La RATP ne respecte pourtant pas les conditions initiales du marché,
selon l’entreprise, et refuse de confirmer les commandes optionnelles du
contrat qui concernent la ligne 7 et 8.
Dans un droit de réponse après un article paru sur l’Usine Nouvelle, la
direction de la RATP justifie sa décision par les nombreux retards
d’AnsaldoBreda :
« AnsaldoBreda n'est intervenue que pour
la rénovation technique et commerciale des matériels de la ligne 13, avec tous
les inconvénients cités (plus de 5 ans de retard, nombreux problèmes à résoudre
par les ateliers RATP) »
Et assure que
finalement l’entreprise n’est pas compétente pour traiter les autres rames.
Elle ajoute que
l’amiante présent dans ses rames ne présente aucun danger pour les conducteurs
et les usagers, parce qu’il est « confiné ».
Interrogé sur ce
point, un membre du comité d’entreprise d’AnsaldoBreda tient à quelques
précisions :
« Oui l’amiante est confiné. Mais ce que
les gens ne savent pas, c’est que les fibres d’amiante sont très dangereuses.

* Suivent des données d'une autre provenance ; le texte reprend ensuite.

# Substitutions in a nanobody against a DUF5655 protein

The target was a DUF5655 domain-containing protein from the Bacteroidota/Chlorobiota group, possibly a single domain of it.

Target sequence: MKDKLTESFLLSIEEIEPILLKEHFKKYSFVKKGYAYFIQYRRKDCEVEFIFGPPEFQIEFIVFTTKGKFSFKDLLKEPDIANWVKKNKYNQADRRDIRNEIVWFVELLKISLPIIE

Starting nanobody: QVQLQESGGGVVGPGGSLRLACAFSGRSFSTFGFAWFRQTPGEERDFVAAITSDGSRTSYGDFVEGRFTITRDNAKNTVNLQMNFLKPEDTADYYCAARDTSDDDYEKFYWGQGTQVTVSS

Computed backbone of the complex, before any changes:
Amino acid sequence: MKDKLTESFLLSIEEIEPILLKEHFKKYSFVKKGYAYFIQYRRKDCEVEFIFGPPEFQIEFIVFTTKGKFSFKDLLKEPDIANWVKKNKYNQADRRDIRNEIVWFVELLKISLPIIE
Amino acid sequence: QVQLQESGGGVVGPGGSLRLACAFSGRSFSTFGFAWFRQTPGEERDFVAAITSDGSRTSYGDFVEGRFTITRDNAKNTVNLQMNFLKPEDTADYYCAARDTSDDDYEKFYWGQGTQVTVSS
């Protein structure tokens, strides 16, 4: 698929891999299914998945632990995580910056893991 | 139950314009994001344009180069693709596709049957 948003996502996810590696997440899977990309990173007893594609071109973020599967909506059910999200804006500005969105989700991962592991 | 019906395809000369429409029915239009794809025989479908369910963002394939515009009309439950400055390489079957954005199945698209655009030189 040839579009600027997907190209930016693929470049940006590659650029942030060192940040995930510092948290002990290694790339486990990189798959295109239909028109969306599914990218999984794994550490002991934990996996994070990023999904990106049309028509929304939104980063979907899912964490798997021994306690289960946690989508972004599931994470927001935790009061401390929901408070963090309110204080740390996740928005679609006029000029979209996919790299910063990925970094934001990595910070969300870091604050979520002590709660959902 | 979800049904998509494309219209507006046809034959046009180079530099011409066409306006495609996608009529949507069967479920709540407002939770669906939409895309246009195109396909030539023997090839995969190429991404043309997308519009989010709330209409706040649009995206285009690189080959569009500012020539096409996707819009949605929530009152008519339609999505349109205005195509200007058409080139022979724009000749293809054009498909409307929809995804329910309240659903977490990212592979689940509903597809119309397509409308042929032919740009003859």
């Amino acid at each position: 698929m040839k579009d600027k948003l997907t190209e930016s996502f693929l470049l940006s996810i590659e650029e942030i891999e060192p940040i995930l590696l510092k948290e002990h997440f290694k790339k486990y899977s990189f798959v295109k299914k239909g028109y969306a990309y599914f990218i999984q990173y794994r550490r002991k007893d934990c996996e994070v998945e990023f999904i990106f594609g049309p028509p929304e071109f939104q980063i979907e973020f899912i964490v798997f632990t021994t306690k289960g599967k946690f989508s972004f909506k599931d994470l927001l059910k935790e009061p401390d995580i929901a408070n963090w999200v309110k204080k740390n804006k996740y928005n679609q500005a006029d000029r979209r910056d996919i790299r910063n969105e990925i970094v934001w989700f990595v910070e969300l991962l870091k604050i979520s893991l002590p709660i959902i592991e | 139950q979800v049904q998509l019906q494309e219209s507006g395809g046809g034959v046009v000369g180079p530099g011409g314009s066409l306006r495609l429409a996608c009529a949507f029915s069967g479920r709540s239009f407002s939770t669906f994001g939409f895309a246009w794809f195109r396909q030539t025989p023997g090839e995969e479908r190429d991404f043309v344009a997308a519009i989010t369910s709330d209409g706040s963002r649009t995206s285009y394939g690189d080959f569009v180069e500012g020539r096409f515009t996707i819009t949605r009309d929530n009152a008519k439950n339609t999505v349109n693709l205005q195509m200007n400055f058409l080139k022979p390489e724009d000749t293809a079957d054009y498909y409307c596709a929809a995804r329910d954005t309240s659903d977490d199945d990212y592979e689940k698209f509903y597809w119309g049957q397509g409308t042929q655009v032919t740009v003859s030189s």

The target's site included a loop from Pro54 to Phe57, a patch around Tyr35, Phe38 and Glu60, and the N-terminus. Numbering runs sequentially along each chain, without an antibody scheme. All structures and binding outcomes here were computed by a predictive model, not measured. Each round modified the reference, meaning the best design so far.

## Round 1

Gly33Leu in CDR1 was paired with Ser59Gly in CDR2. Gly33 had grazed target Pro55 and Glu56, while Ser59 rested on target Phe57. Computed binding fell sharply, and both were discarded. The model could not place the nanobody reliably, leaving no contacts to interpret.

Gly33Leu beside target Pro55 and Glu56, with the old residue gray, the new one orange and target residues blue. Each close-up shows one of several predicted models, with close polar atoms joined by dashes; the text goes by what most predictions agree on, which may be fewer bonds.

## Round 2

Il suffit d’un trou dans le plancher ou d’une fuite et les usagers ou
conducteurs seront exposés ».
Si retard il y a, pourquoi la RATP n’a pas
résilié le contrat ?
Si la RATP invoque les retards de la société sur la rénovation de la
ligne 13 pour ne pas poursuivre le contrat, l’avocat d’AnsaldoBreda ne comprend
pas pourquoi elle n’a pas rompu tout simplement le marché :
« Pourquoi la
RATP n’a jamais procédé à une quelconque résiliation du marché ? Alors que
l’article 5.2 envisage précisément le
cas de la résiliation du marché en cas de « retards systématiques et conséquents
des livraisons des trains rénovés ». »
Pour les avocats d’AnsaldoBreda, les retards constatés « ne sont
que le résultat des errements de la procédure de redressement judiciaire de la
société ». La direction de l’entreprise a d’ailleurs promis par écrit,
qu’elle investirait environ 4 millions d’euros pour pallier les retards de
livraison et réembaucher certains salariés licenciés en 2009.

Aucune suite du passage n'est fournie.